Records from a dataset
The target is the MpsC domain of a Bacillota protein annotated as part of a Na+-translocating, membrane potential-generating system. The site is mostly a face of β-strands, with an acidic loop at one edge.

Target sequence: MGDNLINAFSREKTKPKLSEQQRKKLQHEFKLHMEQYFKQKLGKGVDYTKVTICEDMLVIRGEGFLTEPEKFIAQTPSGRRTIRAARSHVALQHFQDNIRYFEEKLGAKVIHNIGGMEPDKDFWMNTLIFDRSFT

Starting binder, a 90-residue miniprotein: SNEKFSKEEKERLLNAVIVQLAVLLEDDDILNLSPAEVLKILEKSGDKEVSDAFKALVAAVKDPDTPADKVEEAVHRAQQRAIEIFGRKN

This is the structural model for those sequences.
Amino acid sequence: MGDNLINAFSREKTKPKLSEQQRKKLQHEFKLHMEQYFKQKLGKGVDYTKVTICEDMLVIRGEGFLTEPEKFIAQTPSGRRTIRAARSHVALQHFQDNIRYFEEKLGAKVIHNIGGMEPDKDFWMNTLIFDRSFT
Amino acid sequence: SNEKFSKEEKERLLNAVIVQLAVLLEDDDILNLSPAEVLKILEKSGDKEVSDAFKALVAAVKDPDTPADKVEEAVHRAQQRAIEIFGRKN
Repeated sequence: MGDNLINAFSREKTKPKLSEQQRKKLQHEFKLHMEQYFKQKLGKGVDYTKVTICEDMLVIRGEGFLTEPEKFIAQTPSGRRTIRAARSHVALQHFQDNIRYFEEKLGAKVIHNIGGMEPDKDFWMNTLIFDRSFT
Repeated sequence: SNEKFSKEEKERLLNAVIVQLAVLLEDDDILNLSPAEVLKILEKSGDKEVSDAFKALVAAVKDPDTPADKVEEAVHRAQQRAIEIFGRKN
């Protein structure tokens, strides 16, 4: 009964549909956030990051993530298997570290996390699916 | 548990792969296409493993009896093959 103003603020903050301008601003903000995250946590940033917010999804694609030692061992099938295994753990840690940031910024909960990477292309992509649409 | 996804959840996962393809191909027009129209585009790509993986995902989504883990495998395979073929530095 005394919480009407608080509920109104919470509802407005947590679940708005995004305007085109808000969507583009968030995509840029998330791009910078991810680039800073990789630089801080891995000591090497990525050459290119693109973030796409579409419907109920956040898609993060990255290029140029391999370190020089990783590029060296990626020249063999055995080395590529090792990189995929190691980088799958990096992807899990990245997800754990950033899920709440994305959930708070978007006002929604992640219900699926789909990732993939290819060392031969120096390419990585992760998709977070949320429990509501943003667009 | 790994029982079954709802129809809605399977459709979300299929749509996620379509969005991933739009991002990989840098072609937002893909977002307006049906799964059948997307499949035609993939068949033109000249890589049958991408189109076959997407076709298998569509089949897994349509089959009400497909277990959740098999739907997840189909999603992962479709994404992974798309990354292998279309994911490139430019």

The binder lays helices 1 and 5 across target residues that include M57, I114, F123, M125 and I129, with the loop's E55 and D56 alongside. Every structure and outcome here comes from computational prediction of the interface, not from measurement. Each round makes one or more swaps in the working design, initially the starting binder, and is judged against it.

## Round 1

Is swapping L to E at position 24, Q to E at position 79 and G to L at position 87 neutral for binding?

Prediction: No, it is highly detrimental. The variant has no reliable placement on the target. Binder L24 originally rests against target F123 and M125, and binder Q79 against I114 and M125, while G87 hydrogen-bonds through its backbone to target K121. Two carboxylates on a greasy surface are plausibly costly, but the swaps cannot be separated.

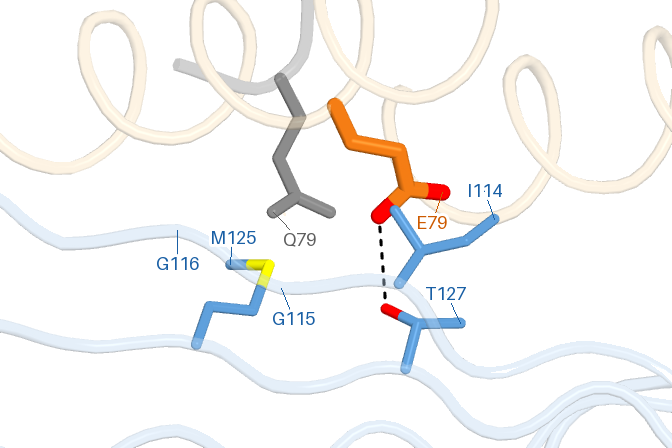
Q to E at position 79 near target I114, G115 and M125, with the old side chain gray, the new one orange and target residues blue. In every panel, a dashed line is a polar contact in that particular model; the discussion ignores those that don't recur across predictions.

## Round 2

__Your instructions__.
Scan the entries above. Copy each line that has the string "Repeated".

__Written solution__.
Repeated sequence: MGDNLINAFSREKTKPKLSEQQRKKLQHEFKLHMEQYFKQKLGKGVDYTKVTICEDMLVIRGEGFLTEPEKFIAQTPSGRRTIRAARSHVALQHFQDNIRYFEEKLGAKVIHNIGGMEPDKDFWMNTLIFDRSFT
Repeated sequence: SNEKFSKEEKERLLNAVIVQLAVLLEDDDILNLSPAEVLKILEKSGDKEVSDAFKALVAAVKDPDTPADKVEEAVHRAQQRAIEIFGRKN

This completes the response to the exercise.